◆ What the task asks:
Your answer must consist solely of the lines from the start of the entries below through the line with "Predicted complex (target, then", unchanged.

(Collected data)
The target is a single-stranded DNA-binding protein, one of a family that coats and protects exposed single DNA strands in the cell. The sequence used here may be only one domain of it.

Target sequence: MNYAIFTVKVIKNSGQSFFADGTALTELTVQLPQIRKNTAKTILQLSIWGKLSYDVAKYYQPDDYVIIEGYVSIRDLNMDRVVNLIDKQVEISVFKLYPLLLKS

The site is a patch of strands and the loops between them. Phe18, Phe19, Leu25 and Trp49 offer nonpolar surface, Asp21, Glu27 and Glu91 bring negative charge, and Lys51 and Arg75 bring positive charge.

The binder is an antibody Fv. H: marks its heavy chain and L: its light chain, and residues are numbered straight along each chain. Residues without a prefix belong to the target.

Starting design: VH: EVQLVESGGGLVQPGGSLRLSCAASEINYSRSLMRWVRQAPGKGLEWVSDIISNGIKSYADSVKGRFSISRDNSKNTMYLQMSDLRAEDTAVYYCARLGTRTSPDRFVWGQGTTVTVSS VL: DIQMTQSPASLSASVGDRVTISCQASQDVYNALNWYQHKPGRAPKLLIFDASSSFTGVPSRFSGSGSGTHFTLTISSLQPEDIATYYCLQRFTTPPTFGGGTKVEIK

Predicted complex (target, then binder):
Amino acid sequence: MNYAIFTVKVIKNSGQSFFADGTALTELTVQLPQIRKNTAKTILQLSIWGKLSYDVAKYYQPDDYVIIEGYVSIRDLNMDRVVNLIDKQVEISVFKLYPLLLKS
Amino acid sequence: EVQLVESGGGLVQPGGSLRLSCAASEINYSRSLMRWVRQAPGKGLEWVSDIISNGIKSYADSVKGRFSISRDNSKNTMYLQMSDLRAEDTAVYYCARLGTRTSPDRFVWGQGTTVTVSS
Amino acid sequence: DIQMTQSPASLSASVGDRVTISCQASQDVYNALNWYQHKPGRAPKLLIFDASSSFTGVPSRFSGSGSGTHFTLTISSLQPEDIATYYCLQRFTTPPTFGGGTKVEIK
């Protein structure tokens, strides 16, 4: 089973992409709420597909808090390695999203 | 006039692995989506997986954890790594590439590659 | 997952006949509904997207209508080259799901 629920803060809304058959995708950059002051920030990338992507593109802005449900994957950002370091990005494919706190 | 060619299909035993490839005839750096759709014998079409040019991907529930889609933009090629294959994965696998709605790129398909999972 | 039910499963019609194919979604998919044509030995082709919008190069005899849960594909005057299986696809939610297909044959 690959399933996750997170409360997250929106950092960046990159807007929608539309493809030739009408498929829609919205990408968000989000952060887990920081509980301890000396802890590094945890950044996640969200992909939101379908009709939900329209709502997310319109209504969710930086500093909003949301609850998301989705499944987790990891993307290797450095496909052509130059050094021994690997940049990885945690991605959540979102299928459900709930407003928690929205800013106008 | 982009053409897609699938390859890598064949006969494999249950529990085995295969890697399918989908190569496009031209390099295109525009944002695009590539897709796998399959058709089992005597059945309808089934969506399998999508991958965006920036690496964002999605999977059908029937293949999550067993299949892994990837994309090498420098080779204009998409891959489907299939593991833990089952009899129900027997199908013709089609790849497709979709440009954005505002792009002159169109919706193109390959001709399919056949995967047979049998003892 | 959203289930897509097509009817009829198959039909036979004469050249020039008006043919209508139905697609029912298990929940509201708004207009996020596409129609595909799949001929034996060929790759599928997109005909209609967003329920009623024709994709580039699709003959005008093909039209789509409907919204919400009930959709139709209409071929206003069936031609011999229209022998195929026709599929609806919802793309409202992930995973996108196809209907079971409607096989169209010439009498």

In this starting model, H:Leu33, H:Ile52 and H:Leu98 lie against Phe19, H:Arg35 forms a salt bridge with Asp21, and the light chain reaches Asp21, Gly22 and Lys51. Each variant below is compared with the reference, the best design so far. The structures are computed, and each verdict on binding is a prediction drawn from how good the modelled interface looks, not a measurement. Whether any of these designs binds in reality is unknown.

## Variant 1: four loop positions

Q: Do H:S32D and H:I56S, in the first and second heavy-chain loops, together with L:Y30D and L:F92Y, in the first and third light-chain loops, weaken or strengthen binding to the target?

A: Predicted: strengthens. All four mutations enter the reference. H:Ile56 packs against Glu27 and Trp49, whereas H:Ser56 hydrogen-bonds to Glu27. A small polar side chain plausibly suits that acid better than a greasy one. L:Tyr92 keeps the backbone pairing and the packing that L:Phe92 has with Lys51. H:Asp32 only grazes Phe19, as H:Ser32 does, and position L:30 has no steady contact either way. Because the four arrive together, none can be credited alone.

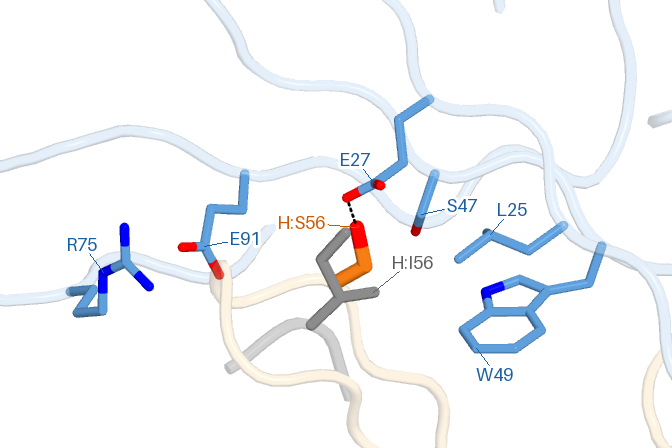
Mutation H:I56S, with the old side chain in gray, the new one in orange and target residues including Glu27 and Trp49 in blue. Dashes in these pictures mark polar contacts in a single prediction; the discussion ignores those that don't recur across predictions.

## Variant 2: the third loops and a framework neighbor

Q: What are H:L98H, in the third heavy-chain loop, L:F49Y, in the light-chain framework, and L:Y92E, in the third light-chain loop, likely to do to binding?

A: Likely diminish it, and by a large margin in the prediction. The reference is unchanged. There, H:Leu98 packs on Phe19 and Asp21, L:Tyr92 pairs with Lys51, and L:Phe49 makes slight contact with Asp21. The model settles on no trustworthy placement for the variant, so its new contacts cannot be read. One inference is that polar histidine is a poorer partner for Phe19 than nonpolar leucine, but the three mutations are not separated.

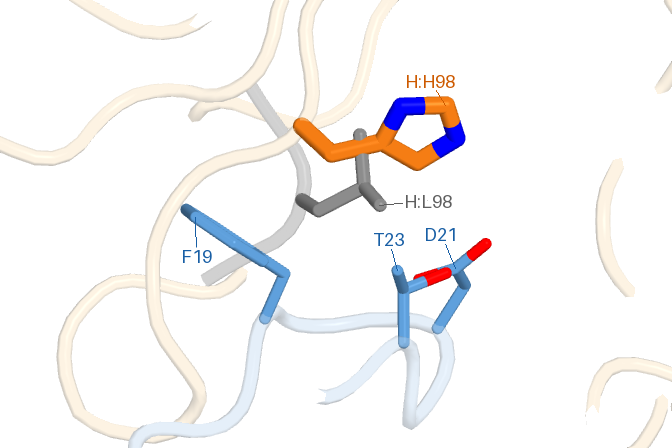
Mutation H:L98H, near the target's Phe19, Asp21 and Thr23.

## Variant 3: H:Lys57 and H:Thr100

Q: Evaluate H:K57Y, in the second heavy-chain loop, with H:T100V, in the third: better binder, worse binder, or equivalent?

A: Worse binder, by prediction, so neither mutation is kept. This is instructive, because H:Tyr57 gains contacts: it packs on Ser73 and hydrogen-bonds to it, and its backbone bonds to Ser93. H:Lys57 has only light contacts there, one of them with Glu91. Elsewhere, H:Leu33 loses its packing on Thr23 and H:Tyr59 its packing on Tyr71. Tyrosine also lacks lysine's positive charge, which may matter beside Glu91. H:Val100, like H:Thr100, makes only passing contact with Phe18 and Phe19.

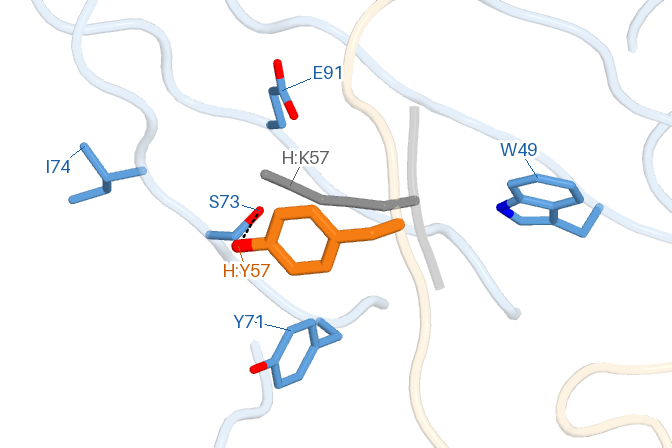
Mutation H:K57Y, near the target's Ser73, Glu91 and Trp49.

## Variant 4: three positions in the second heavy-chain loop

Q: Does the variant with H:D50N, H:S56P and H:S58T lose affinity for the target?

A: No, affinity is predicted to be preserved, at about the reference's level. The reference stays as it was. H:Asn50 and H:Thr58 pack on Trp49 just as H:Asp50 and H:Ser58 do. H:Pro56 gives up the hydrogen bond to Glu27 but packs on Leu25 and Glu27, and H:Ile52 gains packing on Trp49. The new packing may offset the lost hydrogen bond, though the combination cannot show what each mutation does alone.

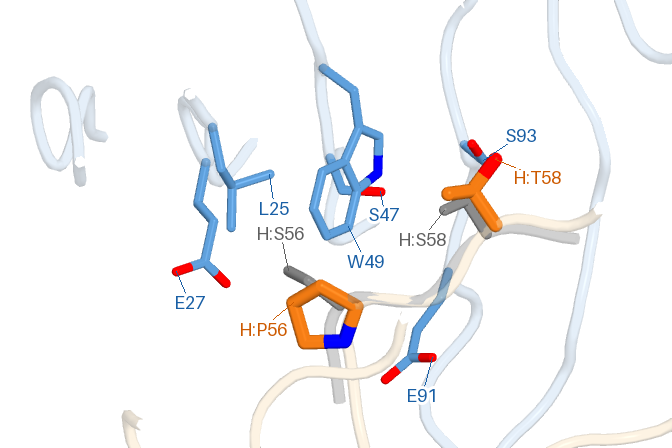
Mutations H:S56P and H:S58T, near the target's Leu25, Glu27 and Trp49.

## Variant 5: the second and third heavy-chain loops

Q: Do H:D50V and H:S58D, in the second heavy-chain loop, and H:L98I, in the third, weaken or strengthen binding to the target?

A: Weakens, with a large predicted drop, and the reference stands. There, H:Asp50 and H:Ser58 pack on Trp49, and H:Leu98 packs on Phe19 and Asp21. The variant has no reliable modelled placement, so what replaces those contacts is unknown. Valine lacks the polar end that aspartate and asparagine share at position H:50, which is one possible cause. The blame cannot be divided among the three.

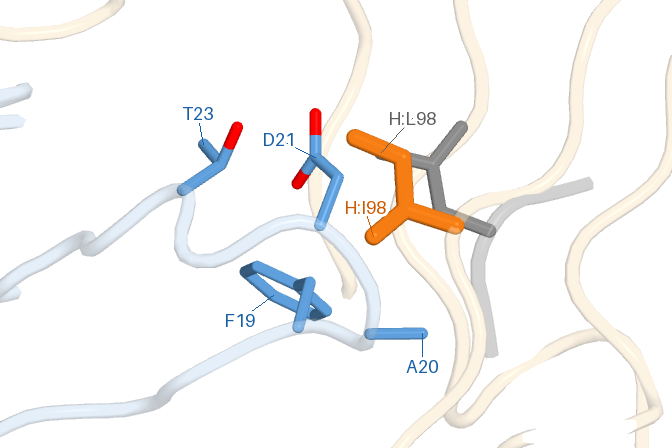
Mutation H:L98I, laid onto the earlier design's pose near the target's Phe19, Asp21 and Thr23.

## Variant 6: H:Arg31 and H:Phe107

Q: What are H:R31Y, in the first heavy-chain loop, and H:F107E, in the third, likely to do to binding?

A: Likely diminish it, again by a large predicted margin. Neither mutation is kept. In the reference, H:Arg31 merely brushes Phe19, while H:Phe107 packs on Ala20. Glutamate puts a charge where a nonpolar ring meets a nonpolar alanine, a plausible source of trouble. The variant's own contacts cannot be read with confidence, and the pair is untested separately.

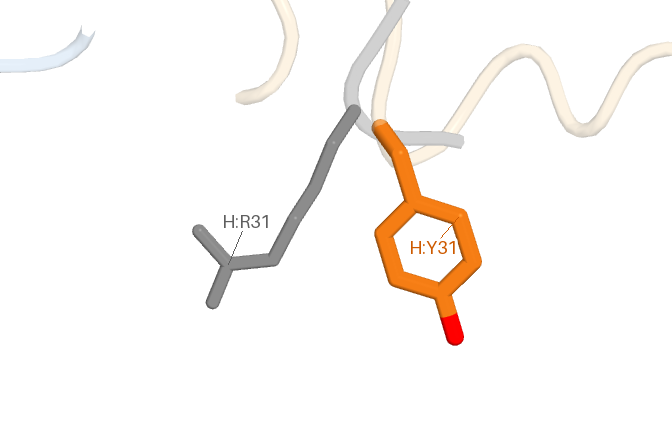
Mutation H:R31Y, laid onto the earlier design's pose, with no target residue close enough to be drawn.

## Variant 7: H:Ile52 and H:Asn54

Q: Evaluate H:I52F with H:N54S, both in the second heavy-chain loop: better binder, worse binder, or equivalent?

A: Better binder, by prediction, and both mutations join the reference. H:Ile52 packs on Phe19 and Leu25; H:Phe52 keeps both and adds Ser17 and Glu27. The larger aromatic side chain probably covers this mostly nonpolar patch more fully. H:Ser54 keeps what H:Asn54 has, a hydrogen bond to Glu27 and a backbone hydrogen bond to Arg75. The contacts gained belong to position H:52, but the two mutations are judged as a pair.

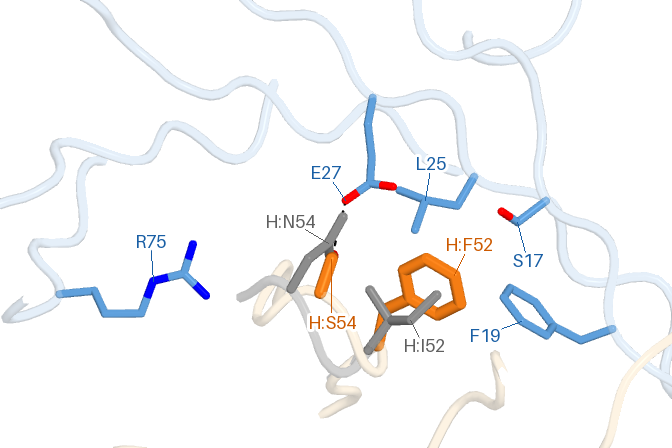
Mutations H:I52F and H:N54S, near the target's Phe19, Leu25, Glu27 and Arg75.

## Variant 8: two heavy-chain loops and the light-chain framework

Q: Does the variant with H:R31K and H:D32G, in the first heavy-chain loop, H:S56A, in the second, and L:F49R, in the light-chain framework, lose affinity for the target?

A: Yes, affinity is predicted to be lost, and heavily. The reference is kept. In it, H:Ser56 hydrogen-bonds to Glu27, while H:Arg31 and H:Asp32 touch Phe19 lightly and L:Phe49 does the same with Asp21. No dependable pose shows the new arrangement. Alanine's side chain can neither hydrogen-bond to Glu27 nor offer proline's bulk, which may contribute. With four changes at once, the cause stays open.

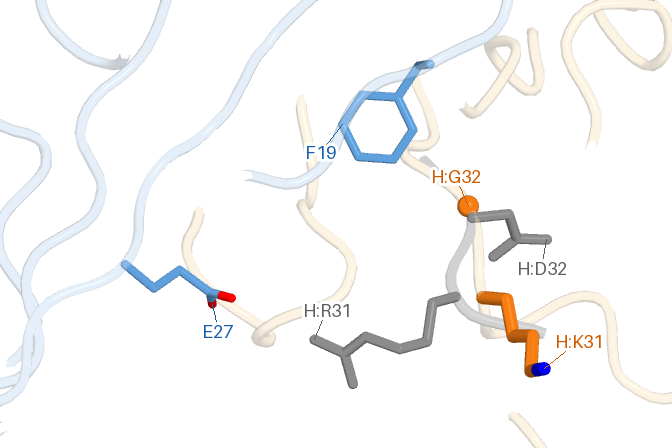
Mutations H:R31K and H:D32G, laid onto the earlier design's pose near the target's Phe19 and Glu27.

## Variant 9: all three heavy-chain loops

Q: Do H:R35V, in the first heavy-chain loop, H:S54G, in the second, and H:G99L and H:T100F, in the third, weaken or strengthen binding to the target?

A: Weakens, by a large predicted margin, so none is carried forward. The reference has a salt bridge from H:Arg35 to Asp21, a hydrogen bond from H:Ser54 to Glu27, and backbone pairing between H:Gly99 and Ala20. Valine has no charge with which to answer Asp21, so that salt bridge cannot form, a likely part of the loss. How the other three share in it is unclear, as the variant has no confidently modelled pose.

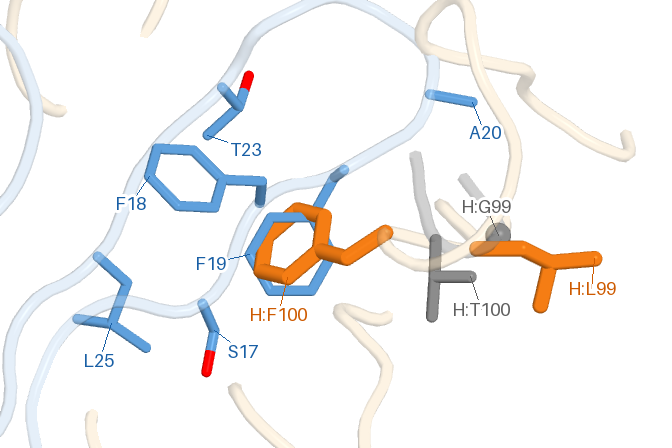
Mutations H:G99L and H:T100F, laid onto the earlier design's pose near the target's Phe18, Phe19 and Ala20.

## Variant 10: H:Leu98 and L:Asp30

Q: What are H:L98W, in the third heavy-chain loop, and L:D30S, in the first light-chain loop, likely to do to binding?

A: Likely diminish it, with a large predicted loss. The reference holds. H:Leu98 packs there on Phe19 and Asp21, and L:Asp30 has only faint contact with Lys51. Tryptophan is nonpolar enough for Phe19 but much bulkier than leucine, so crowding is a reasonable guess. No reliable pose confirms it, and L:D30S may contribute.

◆ Response to this task:
The target is a single-stranded DNA-binding protein, one of a family that coats and protects exposed single DNA strands in the cell. The sequence used here may be only one domain of it.

Target sequence: MNYAIFTVKVIKNSGQSFFADGTALTELTVQLPQIRKNTAKTILQLSIWGKLSYDVAKYYQPDDYVIIEGYVSIRDLNMDRVVNLIDKQVEISVFKLYPLLLKS

The site is a patch of strands and the loops between them. Phe18, Phe19, Leu25 and Trp49 offer nonpolar surface, Asp21, Glu27 and Glu91 bring negative charge, and Lys51 and Arg75 bring positive charge.

The binder is an antibody Fv. H: marks its heavy chain and L: its light chain, and residues are numbered straight along each chain. Residues without a prefix belong to the target.

Starting design: VH: EVQLVESGGGLVQPGGSLRLSCAASEINYSRSLMRWVRQAPGKGLEWVSDIISNGIKSYADSVKGRFSISRDNSKNTMYLQMSDLRAEDTAVYYCARLGTRTSPDRFVWGQGTTVTVSS VL: DIQMTQSPASLSASVGDRVTISCQASQDVYNALNWYQHKPGRAPKLLIFDASSSFTGVPSRFSGSGSGTHFTLTISSLQPEDIATYYCLQRFTTPPTFGGGTKVEIK

Predicted complex (target, then binder):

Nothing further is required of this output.